▶ What to do
Copy every line below that has the word "could" in it.

# # # # #

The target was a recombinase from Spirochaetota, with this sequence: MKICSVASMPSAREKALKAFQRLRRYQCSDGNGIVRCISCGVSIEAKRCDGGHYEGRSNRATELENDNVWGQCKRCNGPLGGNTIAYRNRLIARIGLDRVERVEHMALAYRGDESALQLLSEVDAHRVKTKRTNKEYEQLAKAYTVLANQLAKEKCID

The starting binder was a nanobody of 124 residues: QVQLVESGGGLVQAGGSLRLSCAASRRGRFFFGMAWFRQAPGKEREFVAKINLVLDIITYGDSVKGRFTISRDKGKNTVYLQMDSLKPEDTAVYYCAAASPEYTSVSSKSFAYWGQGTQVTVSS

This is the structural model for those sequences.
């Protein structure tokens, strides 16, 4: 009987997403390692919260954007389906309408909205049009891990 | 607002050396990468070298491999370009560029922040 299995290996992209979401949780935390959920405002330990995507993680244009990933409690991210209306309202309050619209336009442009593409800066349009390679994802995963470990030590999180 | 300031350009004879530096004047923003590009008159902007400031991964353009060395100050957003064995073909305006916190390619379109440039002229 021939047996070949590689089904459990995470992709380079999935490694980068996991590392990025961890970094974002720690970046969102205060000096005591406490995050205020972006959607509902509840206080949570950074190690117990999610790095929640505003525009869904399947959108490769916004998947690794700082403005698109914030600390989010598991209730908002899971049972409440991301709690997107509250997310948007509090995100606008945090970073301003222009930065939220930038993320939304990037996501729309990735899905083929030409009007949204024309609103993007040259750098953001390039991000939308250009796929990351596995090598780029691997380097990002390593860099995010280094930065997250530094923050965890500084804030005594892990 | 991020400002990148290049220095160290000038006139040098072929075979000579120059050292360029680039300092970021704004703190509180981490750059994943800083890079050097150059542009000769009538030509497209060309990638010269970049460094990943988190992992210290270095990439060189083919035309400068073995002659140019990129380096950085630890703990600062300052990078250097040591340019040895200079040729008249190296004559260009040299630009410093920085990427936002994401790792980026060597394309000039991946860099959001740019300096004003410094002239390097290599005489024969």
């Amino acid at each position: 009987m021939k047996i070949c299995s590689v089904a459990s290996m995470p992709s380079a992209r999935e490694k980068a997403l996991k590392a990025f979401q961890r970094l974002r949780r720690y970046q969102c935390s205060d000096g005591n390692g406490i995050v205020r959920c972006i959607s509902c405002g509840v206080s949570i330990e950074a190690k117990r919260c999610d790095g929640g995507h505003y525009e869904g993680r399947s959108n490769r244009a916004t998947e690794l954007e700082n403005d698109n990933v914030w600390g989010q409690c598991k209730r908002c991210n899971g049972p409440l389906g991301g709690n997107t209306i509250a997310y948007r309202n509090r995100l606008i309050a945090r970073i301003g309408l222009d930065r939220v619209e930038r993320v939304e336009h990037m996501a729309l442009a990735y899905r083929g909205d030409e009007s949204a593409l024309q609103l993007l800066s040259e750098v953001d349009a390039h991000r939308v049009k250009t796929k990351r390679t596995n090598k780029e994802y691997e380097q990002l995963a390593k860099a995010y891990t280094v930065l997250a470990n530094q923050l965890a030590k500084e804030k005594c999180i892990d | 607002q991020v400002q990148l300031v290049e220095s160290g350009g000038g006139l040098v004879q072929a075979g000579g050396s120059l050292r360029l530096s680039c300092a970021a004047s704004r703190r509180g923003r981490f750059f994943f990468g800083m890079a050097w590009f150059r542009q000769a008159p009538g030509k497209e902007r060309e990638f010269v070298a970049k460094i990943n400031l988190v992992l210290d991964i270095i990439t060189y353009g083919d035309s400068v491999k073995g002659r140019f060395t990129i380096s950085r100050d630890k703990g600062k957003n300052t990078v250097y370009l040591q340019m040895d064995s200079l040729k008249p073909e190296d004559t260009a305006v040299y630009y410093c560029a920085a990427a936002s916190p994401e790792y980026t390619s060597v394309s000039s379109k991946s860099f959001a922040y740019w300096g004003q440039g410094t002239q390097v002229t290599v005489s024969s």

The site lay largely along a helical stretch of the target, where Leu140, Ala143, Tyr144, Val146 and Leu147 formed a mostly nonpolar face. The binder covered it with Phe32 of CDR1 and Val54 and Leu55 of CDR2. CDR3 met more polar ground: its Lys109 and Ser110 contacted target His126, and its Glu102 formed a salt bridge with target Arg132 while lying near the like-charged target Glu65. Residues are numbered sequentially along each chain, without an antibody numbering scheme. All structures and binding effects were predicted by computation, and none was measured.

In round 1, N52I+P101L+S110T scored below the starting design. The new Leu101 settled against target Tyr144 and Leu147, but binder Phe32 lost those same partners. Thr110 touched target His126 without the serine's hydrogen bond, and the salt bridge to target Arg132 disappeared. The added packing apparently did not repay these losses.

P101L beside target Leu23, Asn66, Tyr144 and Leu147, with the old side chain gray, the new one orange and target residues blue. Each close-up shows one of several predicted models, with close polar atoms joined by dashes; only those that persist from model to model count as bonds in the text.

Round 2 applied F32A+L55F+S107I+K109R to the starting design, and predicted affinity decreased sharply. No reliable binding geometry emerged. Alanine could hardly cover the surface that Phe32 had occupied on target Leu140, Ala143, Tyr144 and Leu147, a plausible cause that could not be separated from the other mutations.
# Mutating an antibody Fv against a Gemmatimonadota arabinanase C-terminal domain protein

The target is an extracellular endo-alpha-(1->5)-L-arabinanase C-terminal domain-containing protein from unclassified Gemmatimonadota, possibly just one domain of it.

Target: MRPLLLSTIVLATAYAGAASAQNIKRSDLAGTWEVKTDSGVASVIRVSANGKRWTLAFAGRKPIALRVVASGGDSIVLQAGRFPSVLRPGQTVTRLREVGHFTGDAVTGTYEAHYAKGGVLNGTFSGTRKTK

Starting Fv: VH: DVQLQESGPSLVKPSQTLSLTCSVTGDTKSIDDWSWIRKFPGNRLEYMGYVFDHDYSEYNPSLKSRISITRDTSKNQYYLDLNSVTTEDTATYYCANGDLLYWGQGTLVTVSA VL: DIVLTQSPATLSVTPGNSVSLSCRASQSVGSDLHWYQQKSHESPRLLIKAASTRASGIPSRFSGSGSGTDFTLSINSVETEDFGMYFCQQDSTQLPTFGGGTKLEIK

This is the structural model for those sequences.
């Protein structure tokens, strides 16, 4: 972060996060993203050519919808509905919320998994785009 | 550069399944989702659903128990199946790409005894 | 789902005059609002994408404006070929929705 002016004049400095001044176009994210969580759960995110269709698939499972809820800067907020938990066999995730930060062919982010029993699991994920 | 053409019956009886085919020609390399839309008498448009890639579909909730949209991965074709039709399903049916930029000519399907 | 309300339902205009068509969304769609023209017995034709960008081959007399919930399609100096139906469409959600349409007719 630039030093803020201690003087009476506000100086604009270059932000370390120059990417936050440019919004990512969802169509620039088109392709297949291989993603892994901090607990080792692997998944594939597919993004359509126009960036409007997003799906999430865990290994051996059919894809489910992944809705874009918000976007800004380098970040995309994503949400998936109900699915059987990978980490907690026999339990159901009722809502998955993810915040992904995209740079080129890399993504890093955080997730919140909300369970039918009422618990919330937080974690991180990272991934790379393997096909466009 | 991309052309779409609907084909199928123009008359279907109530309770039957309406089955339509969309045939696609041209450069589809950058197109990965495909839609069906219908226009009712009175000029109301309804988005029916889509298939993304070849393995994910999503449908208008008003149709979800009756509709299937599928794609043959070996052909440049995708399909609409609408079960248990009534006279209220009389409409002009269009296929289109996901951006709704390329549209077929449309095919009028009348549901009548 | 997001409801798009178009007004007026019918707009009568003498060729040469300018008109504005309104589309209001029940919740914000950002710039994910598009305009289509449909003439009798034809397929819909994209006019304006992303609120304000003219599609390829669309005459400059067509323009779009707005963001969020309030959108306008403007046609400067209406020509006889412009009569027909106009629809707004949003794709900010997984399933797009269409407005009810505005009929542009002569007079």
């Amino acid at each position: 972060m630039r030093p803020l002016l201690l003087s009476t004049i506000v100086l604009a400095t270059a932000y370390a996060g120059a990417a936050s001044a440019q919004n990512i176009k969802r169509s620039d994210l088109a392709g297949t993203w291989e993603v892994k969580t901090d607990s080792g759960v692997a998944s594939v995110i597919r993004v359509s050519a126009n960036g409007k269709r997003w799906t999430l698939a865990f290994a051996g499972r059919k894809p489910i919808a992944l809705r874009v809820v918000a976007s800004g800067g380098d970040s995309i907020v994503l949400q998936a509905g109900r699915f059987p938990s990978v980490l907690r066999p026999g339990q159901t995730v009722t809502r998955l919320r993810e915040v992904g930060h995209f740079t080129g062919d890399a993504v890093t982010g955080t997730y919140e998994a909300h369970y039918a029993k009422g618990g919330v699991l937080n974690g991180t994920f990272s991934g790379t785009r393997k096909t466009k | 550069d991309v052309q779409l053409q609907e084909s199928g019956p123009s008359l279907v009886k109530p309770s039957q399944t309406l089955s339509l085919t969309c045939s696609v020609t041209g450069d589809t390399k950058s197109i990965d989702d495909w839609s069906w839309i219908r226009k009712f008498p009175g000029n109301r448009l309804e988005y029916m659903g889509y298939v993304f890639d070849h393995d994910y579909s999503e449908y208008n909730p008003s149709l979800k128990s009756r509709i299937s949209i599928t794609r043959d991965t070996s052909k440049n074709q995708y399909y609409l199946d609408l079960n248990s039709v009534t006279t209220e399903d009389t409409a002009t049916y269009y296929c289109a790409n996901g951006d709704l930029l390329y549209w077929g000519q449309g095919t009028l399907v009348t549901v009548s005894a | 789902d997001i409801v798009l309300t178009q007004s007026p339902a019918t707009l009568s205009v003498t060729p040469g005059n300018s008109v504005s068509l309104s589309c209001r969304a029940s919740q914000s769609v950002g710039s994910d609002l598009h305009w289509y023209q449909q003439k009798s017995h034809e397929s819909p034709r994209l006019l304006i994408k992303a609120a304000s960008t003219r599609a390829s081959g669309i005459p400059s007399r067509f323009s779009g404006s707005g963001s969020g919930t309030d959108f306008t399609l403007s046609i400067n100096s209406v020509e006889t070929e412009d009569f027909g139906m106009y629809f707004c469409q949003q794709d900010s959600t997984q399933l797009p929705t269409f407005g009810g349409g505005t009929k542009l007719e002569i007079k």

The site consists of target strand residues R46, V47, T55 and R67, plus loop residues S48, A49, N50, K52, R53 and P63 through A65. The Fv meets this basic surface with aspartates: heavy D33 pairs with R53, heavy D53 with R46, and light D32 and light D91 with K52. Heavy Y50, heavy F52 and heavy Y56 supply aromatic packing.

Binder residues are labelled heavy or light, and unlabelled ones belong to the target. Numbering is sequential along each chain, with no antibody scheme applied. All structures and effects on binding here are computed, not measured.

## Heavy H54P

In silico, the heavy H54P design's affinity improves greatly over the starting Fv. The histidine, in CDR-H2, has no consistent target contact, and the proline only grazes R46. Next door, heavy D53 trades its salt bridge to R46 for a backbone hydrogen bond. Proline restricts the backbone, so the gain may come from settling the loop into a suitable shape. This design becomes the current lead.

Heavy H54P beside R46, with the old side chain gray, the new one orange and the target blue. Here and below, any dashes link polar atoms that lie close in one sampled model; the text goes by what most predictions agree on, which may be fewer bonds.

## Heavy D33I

# # # # #

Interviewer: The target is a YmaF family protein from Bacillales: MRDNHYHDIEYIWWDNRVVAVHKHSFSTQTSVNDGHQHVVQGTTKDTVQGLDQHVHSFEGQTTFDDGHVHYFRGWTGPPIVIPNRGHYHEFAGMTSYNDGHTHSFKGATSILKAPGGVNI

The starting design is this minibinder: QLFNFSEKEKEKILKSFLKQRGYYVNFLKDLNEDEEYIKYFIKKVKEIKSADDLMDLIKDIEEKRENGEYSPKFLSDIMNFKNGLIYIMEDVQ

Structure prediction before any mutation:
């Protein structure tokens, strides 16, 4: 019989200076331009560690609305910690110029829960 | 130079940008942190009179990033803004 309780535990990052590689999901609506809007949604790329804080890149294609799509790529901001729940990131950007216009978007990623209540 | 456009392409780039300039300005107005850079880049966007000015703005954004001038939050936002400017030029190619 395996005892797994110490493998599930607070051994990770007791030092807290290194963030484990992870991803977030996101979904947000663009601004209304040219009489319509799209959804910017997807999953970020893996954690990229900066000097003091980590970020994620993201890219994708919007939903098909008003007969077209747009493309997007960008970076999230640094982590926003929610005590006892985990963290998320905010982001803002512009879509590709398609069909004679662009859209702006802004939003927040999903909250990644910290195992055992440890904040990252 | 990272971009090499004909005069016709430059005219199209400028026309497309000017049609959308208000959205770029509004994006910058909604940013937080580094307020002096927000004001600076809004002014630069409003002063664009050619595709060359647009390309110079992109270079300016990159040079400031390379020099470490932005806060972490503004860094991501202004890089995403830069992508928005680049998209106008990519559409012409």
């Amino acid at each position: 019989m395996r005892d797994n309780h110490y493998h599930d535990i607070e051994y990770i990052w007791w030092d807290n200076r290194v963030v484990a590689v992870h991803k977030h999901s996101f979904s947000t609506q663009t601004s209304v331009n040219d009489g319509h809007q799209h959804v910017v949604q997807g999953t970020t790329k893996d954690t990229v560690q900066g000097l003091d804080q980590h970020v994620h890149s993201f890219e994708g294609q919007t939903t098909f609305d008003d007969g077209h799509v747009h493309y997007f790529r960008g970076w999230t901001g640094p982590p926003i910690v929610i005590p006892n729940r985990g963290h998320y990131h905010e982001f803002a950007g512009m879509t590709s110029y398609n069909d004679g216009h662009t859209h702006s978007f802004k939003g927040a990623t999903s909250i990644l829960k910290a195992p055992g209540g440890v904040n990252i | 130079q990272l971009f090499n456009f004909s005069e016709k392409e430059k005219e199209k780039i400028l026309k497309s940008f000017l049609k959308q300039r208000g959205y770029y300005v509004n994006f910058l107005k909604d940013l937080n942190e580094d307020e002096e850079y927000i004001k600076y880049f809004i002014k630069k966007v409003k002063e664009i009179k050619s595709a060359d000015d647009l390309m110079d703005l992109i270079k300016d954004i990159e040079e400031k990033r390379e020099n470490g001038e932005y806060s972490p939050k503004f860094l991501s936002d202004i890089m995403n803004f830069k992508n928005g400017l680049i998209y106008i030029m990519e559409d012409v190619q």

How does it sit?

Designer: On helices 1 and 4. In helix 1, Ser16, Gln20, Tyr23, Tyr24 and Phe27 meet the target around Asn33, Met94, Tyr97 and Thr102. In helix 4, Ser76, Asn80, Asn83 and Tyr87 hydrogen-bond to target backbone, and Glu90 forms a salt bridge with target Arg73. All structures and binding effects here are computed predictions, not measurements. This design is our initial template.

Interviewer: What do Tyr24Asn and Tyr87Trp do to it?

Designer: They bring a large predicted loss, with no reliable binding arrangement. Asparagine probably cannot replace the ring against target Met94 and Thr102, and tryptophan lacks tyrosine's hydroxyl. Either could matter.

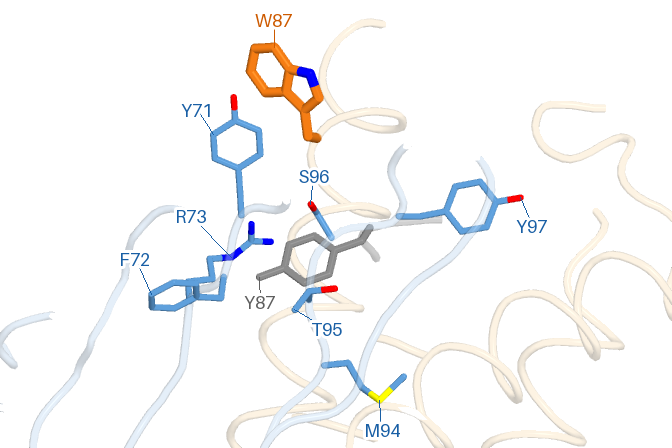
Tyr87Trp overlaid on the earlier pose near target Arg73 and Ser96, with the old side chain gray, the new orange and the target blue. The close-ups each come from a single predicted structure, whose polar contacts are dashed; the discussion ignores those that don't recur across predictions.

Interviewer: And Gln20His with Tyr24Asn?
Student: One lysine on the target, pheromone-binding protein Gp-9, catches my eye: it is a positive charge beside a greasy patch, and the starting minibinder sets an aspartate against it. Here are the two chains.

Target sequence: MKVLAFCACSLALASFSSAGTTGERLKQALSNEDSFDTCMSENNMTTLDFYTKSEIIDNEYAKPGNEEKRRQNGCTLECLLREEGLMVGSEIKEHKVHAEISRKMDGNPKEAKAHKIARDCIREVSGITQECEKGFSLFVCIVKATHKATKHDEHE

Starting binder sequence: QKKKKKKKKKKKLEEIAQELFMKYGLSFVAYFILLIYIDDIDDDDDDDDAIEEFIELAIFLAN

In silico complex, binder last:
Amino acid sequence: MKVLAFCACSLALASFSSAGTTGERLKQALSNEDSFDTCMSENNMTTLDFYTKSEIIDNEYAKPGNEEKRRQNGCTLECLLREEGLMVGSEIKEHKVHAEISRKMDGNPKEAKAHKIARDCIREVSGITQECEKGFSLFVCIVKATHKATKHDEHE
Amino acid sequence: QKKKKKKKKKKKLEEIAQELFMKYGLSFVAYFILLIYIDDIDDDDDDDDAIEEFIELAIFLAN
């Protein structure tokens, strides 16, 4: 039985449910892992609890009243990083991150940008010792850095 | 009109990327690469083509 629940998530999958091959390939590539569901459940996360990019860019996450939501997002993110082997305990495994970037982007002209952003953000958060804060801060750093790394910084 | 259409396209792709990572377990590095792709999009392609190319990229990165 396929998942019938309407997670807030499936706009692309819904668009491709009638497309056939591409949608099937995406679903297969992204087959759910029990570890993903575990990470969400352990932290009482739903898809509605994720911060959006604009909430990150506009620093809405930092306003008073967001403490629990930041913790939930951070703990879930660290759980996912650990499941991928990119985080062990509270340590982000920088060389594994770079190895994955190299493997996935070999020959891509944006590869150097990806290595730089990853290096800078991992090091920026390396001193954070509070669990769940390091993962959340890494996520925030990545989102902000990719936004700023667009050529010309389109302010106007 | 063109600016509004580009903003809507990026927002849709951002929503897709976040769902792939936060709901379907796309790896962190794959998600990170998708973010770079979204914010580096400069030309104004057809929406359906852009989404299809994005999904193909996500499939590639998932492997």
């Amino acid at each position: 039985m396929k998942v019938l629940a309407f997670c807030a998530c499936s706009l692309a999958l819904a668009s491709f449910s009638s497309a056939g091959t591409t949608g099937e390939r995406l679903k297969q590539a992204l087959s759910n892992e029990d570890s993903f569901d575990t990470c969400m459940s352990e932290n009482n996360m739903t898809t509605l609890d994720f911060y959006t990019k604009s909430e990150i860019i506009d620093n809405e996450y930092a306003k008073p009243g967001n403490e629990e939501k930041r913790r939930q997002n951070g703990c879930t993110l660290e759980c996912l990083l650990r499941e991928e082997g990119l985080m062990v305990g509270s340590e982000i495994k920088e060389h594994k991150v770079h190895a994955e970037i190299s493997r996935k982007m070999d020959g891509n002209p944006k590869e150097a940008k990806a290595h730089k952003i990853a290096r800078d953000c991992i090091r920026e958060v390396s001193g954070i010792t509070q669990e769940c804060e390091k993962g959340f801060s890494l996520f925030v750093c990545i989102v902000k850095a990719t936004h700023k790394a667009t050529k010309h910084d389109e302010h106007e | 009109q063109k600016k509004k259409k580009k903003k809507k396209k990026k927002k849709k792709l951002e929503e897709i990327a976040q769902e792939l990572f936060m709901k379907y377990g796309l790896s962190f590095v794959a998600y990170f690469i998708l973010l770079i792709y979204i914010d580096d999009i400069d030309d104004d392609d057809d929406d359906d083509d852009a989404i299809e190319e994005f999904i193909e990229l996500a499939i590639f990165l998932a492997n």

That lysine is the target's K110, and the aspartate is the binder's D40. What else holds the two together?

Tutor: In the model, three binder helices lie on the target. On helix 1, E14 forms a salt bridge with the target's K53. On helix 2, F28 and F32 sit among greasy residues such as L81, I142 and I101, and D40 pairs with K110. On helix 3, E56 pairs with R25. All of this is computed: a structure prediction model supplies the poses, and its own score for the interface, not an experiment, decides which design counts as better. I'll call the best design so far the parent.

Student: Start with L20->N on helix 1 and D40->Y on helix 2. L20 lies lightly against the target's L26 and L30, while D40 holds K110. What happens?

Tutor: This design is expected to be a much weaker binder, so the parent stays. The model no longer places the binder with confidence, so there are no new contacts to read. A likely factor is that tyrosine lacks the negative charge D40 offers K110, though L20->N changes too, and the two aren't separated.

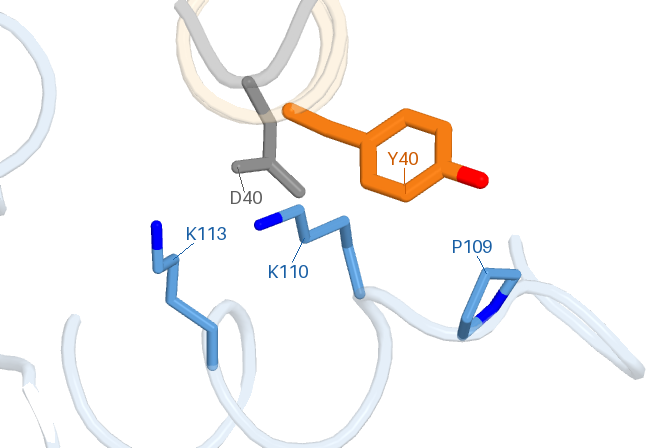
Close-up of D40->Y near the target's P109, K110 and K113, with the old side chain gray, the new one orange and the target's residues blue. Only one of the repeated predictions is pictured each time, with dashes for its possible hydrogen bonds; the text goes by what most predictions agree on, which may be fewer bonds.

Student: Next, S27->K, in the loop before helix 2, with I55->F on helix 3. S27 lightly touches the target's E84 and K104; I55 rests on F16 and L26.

# # # # #

▶ Task response
Round 2 applied F32A+L55F+S107I+K109R to the starting design, and predicted affinity decreased sharply. No reliable binding geometry emerged. Alanine could hardly cover the surface that Phe32 had occupied on target Leu140, Ala143, Tyr144 and Leu147, a plausible cause that could not be separated from the other mutations.
Designer: They bring a large predicted loss, with no reliable binding arrangement. Asparagine probably cannot replace the ring against target Met94 and Thr102, and tryptophan lacks tyrosine's hydroxyl. Either could matter.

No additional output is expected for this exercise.